Carlos Paz, about to start his junior year at San Diego State University, was side-tracked from his scientific studies by his mother's illness. He was one of 58 RiSE scholars to live and work at Rutgers this year, the 13th year of the program.
credit: Nick Romanenko

It is a joint program of Rutgers’ Graduate School-New Brunswick and the Graduate School of Biomedical Sciences at Robert Wood Johnson Medical School, which became part of Rutgers on July 1.

“Our university benefits from having a diverse student body, and RiSE helps us identify students from all sorts of backgrounds, gives them a flavor of what research is and encourages them to pursue graduate studies,” said Beatrice Haimovich, associate director of RiSE and associate professor of surgery at RWJMS. “RiSE students are coming back to Rutgers as graduate students, and Rutgers is being recognized as a national center for graduate education.”

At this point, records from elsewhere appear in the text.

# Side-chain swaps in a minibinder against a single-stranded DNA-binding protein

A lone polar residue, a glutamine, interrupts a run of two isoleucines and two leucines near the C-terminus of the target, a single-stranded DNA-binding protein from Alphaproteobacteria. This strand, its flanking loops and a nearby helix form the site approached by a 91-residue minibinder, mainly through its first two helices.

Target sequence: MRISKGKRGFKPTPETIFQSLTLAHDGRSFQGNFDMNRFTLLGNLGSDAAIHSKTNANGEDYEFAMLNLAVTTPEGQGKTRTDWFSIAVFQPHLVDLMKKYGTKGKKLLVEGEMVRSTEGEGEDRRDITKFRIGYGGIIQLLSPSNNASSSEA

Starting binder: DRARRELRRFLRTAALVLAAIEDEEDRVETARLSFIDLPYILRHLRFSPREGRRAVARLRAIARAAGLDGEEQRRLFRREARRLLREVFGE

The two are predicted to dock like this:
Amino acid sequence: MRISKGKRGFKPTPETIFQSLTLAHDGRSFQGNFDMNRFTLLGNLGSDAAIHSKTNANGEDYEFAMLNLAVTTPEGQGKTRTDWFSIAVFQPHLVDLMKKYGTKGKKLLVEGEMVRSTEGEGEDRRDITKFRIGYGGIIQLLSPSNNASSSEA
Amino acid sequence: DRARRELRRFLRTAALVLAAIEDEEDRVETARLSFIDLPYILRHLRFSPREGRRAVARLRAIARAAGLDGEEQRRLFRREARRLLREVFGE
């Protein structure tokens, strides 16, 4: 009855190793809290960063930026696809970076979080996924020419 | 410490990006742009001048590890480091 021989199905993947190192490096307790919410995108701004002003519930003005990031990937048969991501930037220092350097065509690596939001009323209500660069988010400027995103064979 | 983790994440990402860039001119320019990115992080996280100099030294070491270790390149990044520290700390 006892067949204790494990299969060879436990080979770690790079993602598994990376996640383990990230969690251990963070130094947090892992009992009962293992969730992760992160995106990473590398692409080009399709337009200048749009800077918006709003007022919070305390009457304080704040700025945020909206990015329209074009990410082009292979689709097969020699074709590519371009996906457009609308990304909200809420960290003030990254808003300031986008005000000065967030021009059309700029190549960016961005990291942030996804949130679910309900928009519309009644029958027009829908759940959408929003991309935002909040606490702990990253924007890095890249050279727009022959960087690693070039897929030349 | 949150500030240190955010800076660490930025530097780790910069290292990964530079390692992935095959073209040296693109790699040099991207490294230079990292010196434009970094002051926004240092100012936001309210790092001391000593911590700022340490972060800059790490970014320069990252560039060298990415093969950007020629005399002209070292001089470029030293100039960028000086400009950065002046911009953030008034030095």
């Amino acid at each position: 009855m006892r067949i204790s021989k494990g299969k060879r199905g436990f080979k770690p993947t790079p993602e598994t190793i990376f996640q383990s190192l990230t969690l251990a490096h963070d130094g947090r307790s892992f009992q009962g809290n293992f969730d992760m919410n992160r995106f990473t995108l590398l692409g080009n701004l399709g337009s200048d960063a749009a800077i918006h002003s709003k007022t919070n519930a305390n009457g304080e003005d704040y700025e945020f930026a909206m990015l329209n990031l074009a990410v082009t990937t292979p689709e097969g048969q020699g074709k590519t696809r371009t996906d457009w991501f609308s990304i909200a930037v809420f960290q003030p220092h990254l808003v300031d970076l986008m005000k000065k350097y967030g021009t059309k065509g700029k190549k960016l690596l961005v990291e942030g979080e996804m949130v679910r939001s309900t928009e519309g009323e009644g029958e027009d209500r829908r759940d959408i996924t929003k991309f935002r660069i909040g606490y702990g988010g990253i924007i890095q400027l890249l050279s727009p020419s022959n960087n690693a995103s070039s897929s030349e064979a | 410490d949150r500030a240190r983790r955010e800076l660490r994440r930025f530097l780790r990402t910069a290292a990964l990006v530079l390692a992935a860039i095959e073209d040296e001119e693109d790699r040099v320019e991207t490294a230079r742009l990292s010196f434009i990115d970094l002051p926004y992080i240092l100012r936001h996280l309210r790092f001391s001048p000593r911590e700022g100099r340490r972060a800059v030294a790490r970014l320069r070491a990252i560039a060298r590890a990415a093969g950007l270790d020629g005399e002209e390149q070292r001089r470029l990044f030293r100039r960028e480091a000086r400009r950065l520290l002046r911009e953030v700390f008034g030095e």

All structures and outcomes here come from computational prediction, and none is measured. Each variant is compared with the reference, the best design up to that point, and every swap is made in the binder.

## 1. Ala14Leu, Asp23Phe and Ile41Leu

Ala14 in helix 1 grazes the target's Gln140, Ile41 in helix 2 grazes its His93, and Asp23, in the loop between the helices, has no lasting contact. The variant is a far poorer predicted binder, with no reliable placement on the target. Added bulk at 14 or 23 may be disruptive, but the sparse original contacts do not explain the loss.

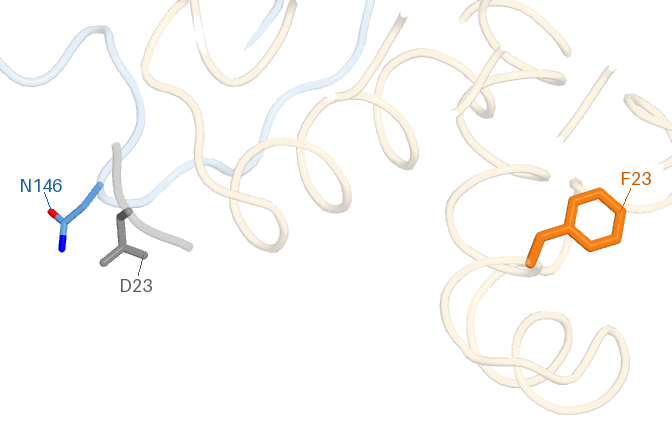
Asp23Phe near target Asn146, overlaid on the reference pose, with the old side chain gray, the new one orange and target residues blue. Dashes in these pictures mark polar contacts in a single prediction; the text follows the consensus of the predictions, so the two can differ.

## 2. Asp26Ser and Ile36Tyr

RiSE is funded by grants from the National Science Foundation, the New Jersey Space Grant Consortium, the Howard Hughes Medical Institute, internal university funding, private and corporate donors and the students’ home schools. Each RiSE student works on his or her own research project and is carefully matched with a faculty mentor. Students receive a $4,000 stipend and up to $500 for their travel and live rent-free on campus. They receive help in preparing for the Graduate Record Exam, listen to distinguished scientists as guest speakers, and learn how to make scientific presentations themselves. At the end of the experience, they showcase their work in a poster session.

RiSE marked its 13th summer this year. Erenrich said the program has more than 370 alumni, of whom 97 percent have gone on to graduate or professional school, or are working in science or technical jobs in preparation for graduate school. Students from the early cohorts have become industrial and academic scientists, doctors and entrepreneurs.

Another RiSE participant, Carlos Paz, a junior at San Diego State University has spent the summer in green energy research. He studied duckweed, a possible substitute for corn in the production of ethanol, and a possible livestock feed, under Eric Lam in the Department of Plant Biology and Pathology.

Like Ameri, Paz had to confront serious illness to pursue his studies – not his own, but his mother’s.  Paz’s mother was diagnosed with breast cancer just after he entered San Diego State and her grueling treatment regimen made it impossible for Paz to continue his studies.

To help out financially, Paz took a job with a chain of sporting goods stores in southern California, worked his way up to supervisor, and was about to get promoted again two years ago when he paused to take stock. His mother was much improved. He liked his work; it wasn’t a bad life. But the interest in science that originally drove him to go to college was still there. “I had the feeling that if I didn’t go back to school now, that would be it,” he said.

Paz returned to school to major in biochemistry and is now aiming for a Ph.D.

Both Paz and Ameri said their experience at RiSE opened new vistas and confirmed their career choice in research.

“I selected RiSE because it’s a program that encourages nontraditional students and people who have faced life challenges to apply,” Ameri said. “I’ve seen the world through the eyes of a severely disabled person, and I want to join the scientific community to help people in similar situations.”